Today’s Sochi is far removed from the paradise it used to be before the Olympic construction boom. Bulldozers, cranes and excavators raise clouds of dust all over down town. Traffic jams choke the city day and night. Not everyone has shared in the bounty. Olga Samarina, an intelligent-looking volunteer with thick golden hair, told me about the challenges young people face when they come to study or work in Olympic Sochi: "Sochi is an aggressive city, spoilt with big money," she said. "It’s a real struggle for anyone who comes from other cities to study and work here."

The athletes and guests who will be arriving in Sochi in a little over 100 days from now expect to feel comfortable, and to many, "comfort" also means a welcoming atmosphere.
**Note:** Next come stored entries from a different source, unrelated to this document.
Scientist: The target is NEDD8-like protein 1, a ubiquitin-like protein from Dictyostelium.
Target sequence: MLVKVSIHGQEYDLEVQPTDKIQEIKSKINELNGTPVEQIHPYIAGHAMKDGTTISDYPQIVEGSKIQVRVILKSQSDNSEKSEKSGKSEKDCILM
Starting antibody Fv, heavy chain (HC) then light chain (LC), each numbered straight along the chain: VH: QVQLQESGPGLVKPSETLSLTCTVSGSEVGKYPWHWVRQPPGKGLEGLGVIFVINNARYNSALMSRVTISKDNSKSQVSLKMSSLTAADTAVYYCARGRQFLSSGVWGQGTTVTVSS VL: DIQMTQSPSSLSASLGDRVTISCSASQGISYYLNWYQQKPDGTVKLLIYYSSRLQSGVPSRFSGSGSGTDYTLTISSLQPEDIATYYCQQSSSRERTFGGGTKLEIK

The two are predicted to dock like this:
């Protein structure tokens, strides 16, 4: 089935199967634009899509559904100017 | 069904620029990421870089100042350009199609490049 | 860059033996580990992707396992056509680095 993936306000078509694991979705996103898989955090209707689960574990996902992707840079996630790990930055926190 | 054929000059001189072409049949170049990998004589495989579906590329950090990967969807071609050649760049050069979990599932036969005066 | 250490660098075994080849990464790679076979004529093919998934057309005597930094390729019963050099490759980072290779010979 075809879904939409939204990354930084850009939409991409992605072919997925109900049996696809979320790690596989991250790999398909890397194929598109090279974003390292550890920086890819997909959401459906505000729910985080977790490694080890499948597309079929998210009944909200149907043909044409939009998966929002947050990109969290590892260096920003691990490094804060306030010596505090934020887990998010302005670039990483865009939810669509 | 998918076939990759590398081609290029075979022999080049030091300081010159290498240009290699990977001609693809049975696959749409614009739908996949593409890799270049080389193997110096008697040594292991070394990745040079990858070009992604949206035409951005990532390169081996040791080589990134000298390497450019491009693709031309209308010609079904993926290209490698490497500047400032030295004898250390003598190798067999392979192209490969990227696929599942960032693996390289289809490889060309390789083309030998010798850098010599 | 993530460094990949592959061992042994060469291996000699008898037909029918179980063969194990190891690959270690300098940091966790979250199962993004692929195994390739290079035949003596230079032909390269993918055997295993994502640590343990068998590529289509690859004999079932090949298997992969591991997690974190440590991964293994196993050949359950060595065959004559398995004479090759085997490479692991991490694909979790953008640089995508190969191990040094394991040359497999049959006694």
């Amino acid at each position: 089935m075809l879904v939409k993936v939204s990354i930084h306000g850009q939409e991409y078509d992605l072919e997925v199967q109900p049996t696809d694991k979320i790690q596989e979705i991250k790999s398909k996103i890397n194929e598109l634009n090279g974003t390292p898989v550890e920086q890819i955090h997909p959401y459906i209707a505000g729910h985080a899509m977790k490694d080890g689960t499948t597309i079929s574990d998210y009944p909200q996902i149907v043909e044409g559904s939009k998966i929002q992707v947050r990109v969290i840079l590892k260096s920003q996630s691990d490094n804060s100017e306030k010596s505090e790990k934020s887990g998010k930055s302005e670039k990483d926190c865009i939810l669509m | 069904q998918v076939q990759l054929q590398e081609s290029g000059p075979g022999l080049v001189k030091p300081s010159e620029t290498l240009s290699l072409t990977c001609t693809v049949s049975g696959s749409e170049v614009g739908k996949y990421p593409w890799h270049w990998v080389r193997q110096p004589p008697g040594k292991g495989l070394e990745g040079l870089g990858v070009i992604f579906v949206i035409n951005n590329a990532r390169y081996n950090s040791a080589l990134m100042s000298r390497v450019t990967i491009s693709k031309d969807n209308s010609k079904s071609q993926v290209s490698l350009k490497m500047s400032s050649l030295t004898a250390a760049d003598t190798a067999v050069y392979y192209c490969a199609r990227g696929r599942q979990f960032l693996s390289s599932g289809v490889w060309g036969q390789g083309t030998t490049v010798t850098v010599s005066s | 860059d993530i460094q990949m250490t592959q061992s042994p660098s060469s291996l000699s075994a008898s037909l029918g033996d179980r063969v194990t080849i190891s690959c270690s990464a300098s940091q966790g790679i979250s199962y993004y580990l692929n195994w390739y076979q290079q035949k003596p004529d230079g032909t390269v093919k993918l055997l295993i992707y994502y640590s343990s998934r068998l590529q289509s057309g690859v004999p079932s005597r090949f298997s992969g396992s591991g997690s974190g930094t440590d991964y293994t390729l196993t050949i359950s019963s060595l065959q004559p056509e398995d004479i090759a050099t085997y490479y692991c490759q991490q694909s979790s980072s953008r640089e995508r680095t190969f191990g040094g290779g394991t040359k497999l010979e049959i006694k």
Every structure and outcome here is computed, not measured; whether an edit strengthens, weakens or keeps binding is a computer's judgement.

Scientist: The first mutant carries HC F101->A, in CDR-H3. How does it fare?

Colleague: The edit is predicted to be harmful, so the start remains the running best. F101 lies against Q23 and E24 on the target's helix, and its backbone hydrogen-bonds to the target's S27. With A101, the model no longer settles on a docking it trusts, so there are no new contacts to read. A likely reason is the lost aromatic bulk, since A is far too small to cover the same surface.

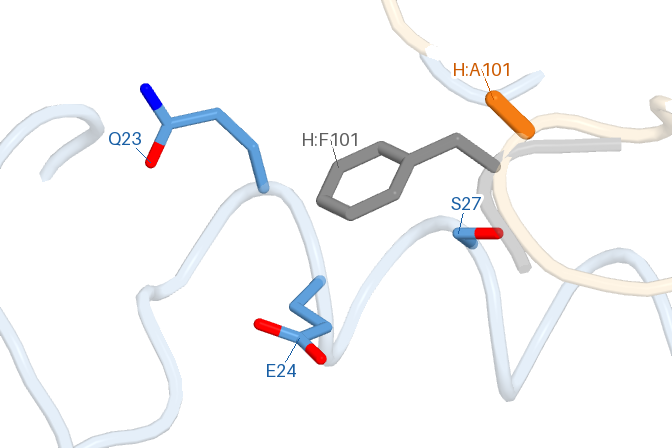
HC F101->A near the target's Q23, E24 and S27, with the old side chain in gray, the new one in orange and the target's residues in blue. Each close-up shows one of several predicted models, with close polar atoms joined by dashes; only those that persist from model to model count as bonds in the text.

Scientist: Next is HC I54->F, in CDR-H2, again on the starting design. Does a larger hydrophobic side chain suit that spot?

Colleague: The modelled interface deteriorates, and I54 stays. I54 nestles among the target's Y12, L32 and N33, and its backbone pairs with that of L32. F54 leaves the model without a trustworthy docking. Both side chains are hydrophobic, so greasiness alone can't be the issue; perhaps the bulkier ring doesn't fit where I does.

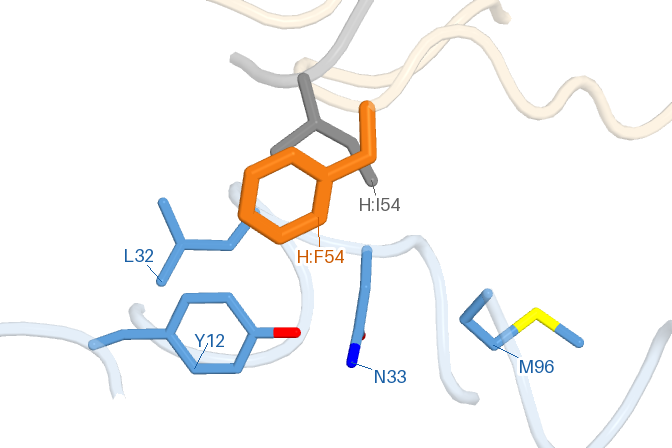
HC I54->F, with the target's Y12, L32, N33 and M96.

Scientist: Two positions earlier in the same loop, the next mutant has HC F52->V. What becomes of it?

It took almost two years for the organizers of the Sochi Games to select 25,000 volunteers from 200,000 applicants. Apparently, though, there wasn’t enough time to train all of them how to smile. "The idea of constantly smiling isn’t really a part of our traditional mentality," Viktor Teplyakov, a leading official from the ruling United Russia Party, told me. "We have a lot of troubles and burdens weighing us down all the time." Teplyakov is responsible for coordinating the army of volunteers during the Olympics; so one can presume that he knows what he’s talking about. "Don’t expect the Sydney scenario in Russia," he said. "Our volunteers will look more like  Chinese. Even I can’t relax at home if I need to rest and feel happy. I prefer to travel in Europe."

Let’s face it: Russian history has more than its share of depressing topics. Many young people haven’t seen their parents smile a lot. Sadness is ingrained in their DNA. But I suspect that the Olympics could prove an exception. The volunteers will meet people from all over the world, and they’ll spend the rest of their lives carrying photos of themselves with the foreign friends they’ll make during the two weeks in February.

Back at the training center, volunteers were making wishes. Some of them walked over to the brightly lit plastic heart mounted on a stand in the training center and touched it for good luck. The pedestal bore an inscription: "Sochi.ru 2014 Volunteer Heart." Olga Samarina told me that she wants to travel to Ireland one day, while Vlada Krupkina wished that the Sochi games will be the best in Olympic history. But that’s just her latest big dream. The earlier one had already come true: She had seen Putin.